| EXERCISE PROMPT |
Sift the material for lines containing "probably", and return them.

| RECORDED INFORMATION |
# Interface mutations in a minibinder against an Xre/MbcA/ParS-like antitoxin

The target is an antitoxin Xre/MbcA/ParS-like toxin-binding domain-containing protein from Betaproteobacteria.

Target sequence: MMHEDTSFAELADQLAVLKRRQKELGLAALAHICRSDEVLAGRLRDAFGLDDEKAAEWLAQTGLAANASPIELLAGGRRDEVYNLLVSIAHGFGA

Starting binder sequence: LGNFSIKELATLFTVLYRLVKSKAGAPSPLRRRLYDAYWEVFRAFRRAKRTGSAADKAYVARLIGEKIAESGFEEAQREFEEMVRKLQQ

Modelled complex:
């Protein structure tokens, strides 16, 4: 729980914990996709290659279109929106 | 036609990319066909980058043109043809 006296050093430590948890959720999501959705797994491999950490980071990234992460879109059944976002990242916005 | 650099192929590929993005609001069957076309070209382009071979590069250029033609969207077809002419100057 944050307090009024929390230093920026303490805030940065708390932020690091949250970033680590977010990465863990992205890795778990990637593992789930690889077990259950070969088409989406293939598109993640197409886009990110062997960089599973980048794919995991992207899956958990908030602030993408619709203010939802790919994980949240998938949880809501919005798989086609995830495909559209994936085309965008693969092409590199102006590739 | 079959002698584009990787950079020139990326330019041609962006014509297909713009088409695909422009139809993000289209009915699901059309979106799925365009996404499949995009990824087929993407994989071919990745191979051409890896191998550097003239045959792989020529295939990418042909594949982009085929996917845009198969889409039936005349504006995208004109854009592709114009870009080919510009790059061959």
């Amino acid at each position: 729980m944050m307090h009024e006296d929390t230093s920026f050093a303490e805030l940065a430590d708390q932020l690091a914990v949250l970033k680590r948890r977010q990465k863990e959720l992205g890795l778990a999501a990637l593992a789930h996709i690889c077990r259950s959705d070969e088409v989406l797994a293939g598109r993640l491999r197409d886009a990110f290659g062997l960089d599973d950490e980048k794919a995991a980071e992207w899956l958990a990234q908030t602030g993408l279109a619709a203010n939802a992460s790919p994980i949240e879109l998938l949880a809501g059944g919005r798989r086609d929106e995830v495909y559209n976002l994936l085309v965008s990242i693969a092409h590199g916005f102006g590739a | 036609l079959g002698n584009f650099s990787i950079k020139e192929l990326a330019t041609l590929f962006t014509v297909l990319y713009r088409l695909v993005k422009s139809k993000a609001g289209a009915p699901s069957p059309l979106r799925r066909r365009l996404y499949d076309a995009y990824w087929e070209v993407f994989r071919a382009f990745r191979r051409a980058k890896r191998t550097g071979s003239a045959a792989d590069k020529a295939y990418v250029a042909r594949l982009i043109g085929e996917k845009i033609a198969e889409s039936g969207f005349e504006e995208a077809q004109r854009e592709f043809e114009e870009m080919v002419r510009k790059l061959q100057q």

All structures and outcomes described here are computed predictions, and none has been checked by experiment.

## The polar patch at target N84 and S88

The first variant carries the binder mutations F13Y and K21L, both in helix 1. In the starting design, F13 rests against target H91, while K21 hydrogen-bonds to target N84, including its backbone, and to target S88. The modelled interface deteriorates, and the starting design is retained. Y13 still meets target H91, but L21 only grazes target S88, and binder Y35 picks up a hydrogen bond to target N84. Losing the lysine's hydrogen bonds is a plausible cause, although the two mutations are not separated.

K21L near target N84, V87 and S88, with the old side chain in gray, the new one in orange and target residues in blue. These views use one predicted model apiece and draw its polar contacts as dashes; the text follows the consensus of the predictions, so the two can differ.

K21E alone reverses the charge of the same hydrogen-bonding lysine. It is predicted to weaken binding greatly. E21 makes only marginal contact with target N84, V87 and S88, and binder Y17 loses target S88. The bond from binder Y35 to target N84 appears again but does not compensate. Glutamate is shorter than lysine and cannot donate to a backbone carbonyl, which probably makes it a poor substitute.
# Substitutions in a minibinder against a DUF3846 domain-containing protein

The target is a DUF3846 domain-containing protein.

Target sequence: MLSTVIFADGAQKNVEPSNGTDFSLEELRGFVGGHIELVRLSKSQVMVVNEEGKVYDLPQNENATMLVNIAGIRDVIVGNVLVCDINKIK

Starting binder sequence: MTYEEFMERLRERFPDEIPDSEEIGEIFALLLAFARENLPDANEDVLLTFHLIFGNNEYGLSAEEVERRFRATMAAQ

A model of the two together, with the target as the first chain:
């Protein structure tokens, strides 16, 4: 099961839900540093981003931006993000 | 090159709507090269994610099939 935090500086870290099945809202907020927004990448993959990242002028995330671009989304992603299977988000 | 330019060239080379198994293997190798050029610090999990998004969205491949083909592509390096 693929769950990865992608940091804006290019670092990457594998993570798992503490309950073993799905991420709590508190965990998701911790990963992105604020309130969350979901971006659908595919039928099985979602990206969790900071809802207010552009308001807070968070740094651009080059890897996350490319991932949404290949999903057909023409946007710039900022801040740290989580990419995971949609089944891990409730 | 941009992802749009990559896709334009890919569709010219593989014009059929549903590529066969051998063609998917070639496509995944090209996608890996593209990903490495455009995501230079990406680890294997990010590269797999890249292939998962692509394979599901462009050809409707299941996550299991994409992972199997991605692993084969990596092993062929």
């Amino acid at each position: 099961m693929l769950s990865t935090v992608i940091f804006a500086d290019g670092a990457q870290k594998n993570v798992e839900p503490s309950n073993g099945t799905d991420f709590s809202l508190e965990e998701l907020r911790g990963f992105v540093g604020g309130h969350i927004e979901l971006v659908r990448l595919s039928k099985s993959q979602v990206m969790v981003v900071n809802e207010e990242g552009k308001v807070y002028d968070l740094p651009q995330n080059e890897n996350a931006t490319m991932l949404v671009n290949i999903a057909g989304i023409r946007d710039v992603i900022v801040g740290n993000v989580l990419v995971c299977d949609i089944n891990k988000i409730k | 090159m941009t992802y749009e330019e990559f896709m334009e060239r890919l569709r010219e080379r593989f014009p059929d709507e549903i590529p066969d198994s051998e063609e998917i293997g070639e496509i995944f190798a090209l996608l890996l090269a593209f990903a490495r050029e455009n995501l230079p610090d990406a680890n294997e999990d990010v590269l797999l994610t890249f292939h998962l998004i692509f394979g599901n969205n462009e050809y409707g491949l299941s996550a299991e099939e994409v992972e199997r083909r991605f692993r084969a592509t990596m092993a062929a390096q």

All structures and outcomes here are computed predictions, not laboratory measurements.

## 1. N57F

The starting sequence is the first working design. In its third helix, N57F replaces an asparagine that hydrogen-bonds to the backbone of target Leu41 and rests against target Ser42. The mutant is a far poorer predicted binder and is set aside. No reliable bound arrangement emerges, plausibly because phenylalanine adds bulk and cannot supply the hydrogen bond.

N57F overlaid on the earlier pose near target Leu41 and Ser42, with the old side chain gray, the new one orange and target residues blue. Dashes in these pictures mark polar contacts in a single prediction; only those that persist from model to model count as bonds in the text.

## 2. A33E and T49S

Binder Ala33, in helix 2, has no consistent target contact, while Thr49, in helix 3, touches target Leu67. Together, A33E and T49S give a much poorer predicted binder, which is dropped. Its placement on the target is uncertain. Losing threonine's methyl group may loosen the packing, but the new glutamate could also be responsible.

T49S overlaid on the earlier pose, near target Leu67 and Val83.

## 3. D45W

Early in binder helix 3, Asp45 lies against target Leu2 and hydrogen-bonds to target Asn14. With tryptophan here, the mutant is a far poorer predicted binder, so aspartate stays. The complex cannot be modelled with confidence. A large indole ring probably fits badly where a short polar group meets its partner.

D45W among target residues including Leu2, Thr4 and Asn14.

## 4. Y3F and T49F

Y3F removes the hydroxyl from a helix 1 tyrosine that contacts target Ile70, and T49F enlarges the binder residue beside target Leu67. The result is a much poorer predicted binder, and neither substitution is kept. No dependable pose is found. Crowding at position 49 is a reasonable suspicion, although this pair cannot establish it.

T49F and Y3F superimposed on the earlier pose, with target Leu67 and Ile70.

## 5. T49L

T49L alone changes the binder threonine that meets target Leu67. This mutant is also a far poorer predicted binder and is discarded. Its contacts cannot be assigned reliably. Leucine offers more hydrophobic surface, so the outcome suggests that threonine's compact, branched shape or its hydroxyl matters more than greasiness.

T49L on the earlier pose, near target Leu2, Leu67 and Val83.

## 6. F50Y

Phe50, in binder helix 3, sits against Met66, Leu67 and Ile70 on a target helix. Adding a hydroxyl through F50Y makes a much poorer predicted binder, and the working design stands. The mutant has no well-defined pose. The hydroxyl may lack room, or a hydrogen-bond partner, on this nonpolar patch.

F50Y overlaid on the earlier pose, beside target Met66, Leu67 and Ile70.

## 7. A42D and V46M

| EXPECTED ANSWER |
K21E alone reverses the charge of the same hydrogen-bonding lysine. It is predicted to weaken binding greatly. E21 makes only marginal contact with target N84, V87 and S88, and binder Y17 loses target S88. The bond from binder Y35 to target N84 appears again but does not compensate. Glutamate is shorter than lysine and cannot donate to a backbone carbonyl, which probably makes it a poor substitute.
Early in binder helix 3, Asp45 lies against target Leu2 and hydrogen-bonds to target Asn14. With tryptophan here, the mutant is a far poorer predicted binder, so aspartate stays. The complex cannot be modelled with confidence. A large indole ring probably fits badly where a short polar group meets its partner.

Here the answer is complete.